> [Input records]
-- Opening Marker --

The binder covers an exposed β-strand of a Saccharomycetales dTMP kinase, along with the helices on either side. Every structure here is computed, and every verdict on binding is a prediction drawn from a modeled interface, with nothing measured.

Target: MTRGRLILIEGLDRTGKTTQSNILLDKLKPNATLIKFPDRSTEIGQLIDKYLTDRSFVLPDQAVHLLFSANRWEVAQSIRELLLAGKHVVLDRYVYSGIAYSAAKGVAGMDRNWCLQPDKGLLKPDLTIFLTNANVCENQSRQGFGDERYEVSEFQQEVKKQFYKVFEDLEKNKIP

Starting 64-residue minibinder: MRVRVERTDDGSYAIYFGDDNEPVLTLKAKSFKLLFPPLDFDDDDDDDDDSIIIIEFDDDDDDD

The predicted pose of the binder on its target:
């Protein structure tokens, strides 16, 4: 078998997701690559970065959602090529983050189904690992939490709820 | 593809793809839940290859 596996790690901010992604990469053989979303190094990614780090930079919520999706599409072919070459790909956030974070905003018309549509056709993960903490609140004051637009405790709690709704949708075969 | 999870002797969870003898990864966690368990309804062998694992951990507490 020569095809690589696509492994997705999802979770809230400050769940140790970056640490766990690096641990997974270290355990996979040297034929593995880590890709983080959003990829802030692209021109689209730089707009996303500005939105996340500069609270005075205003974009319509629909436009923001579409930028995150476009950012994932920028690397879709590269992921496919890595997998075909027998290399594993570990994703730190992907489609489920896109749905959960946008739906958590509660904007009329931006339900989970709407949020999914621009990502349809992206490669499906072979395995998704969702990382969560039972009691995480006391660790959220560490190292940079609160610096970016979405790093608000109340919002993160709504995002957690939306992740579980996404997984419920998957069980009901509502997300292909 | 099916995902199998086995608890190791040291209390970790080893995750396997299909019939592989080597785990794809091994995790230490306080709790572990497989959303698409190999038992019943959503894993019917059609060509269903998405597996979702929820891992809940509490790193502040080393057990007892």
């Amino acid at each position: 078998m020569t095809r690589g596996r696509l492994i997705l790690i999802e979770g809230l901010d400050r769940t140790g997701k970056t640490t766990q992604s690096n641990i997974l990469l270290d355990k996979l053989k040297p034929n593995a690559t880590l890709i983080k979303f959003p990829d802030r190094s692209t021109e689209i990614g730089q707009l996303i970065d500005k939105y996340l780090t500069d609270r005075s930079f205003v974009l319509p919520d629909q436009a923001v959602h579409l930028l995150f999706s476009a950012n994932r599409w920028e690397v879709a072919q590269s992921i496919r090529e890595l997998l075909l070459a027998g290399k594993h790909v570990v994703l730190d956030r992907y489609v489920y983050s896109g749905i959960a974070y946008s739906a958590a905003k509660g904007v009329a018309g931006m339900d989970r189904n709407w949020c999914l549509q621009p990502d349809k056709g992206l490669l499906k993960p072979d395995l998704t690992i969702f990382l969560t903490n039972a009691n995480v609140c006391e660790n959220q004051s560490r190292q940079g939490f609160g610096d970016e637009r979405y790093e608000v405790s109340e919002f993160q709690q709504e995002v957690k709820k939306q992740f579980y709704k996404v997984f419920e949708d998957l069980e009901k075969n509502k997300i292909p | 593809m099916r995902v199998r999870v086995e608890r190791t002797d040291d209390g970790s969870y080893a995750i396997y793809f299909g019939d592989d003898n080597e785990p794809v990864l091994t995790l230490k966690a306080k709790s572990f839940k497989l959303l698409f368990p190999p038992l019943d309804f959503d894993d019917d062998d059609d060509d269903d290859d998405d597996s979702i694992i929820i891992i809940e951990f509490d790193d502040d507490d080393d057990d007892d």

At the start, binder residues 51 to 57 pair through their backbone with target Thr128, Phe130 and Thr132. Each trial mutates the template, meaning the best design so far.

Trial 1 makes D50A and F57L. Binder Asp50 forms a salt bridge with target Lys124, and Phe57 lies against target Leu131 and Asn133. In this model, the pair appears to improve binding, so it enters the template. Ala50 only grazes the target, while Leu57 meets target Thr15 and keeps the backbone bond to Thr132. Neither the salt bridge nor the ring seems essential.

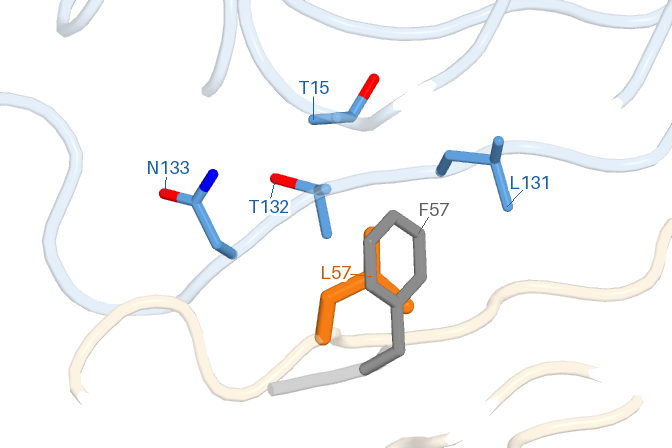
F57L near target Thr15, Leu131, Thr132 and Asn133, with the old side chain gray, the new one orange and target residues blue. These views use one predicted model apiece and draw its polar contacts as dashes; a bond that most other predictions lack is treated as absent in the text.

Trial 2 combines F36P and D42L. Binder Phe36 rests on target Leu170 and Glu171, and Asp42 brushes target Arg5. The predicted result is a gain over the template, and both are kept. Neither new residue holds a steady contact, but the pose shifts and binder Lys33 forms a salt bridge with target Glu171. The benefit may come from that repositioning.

-- Closing Marker --

> [Problem statement] Each line of the data above containing the string "predicted" is to be copied.

> [Answer below]
The predicted pose of the binder on its target:
F57L near target Thr15, Leu131, Thr132 and Asn133, with the old side chain gray, the new one orange and target residues blue. These views use one predicted model apiece and draw its polar contacts as dashes; a bond that most other predictions lack is treated as absent in the text.
Trial 2 combines F36P and D42L. Binder Phe36 rests on target Leu170 and Glu171, and Asp42 brushes target Arg5. The predicted result is a gain over the template, and both are kept. Neither new residue holds a steady contact, but the pose shifts and binder Lys33 forms a salt bridge with target Glu171. The benefit may come from that repositioning.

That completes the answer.